The cost is far and away less than using pre-fabricated, bolted- and screwed-together galvanized carports.  Primed red iron resists weather just as well as galvanized.  Many of my buildings are over 30 years old and show no signs of weather-related decay (rust).

Hope this helps someone.
6 years ago
The solution to pollution is dilution.  What's that got to do with drying your clothes?  Simple; your clothes are 'polluted' with water.  Add more air.  

I live on the Texas prairie and the humidity is often nearly 100%.  If it's not windy outside, I have indoor clothes lines and I put a box fan on high.  The clothes will dry in half a day most times.

I also have a 'wringer'.  It's two rubber platens, which turn against each other, their separation-distance being adjustable.  It was designed to be used in a car wash and it was WICKED expensive, but it mashes about 95% of the water out of wet clothes.  If the humidity is up, I run clothes directly out of the washer then through the wringer a time or two before hanging them to dry either inside with a fan going or outside on a stainless steel cable stretched tightly between steel posts under my south-facing (warm) awning.

Any place, which receives direct sunlight, is the best place to dry clothes.  If it's also a windy place, all the better.  My south-facing porch looks at endless miles of open prairie, sunshine and southern breezes.
6 years ago
I just typed about a thousand words with pictures and everything only to have this stupid system erase everything.

I'm outta here!
6 years ago
I concur wholeheartedly with this caveat:  You have to figure out a way to keep the chickens out of the garden, because the 'ladies' will eat ALL your salad greens as soon as they sprout through the soil.  The flip side to that "problem" is actually a plus, however:  GREAT tasting eggs!
6 years ago
I live on a small farm in North Texas and here's what I do and have done for many years:

The waste water from showers and face bowl sinks (2 each) drain through PVC sprinkler pipe to
the base of several fruit trees.  The trees love a warm drink in the dead of winter, just be sure to
mulch the base of each tree well before a hard freeze.  I use bar soap and shampoo minimally,
but each is effectively a "surfactant" or "wetting agent" and the soil sucks it right up.

The toilet waste goes into dedicated compost piles; I use a composting toilet.

Kitchen grey water flows by gravity to a 55-gallon plastic barrel buried at the side of my house just
outside the kitchen.  I drilled holes in the bottom and sides of the barrel to prevent it "floating out" of
its hole when it's empty and rain sets in around it (it's outside).  Inside the barrel is an electric sump
pump with a float switch.  The waste-water is pumped via PVC sprinkler pipe to the base of several more
fruit trees.  Since this water can develop a characteristic stench if left to puddle, I convey it through a garden hose,
which I move around in the side and back yard, from tree to tree.  In the coldest part of winter, I let it flow
to a wide open area where there is only St.

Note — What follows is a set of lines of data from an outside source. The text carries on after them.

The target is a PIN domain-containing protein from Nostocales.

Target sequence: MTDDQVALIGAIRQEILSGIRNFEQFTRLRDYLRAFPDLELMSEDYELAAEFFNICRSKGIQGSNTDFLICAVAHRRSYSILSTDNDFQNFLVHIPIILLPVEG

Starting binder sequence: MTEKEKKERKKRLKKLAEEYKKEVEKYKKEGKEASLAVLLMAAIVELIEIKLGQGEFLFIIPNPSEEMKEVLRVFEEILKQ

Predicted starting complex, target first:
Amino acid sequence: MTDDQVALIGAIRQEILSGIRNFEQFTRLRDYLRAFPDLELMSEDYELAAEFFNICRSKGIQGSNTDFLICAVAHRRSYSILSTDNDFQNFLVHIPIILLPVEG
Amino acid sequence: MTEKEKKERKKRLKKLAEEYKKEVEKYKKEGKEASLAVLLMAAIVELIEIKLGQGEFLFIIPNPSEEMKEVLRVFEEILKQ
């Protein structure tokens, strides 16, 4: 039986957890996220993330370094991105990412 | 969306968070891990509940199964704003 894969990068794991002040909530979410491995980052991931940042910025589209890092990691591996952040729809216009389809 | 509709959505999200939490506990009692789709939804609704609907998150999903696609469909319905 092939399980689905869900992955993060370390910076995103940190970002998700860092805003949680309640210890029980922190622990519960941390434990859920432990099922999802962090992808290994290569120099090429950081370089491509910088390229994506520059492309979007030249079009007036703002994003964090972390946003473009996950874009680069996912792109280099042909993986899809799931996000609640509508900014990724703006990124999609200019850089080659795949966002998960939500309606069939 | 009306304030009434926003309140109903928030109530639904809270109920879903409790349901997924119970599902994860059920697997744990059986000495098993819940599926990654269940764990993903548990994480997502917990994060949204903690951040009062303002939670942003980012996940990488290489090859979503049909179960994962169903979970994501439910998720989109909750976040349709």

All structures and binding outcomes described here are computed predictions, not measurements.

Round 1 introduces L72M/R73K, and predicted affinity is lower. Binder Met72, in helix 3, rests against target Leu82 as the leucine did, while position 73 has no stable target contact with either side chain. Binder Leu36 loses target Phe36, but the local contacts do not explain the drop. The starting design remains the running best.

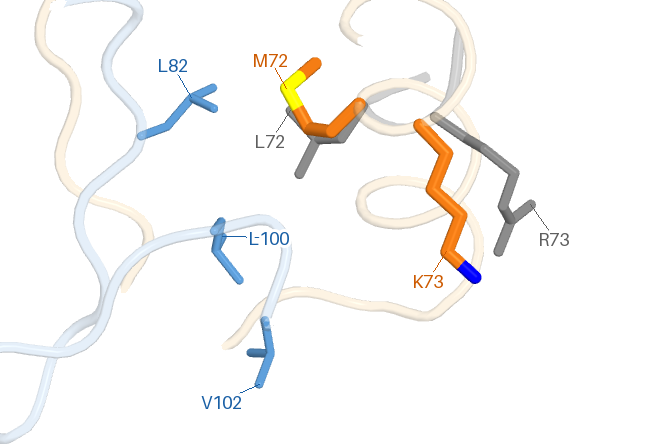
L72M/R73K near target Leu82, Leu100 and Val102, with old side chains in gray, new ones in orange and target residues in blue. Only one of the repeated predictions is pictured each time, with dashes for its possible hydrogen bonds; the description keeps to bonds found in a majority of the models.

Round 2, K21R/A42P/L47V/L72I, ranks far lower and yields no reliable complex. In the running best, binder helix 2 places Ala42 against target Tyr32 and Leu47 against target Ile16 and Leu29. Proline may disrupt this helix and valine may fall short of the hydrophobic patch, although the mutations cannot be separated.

Augustine grass cover.

Using a "sump" as it were, creates somewhat of a grease trap.  Lipids and animal fat solidify and float to
the surface, where I collect them with a screen on the end of a short broom stick.  I burn the fat in an
outdoor fire along with other waste combustibles, such as paper and cardboard.

It's worked fine since 1962 without a hiccup.  Oh, I have to replace the pump every few years, but other
than what I'd call "routine maintenance" it's worked like a champ.  The fruit trees produce delicious fruit.
IMHO any water processed "through" a plant becomes "sterile".  I've never noticed any off-tasting fruit.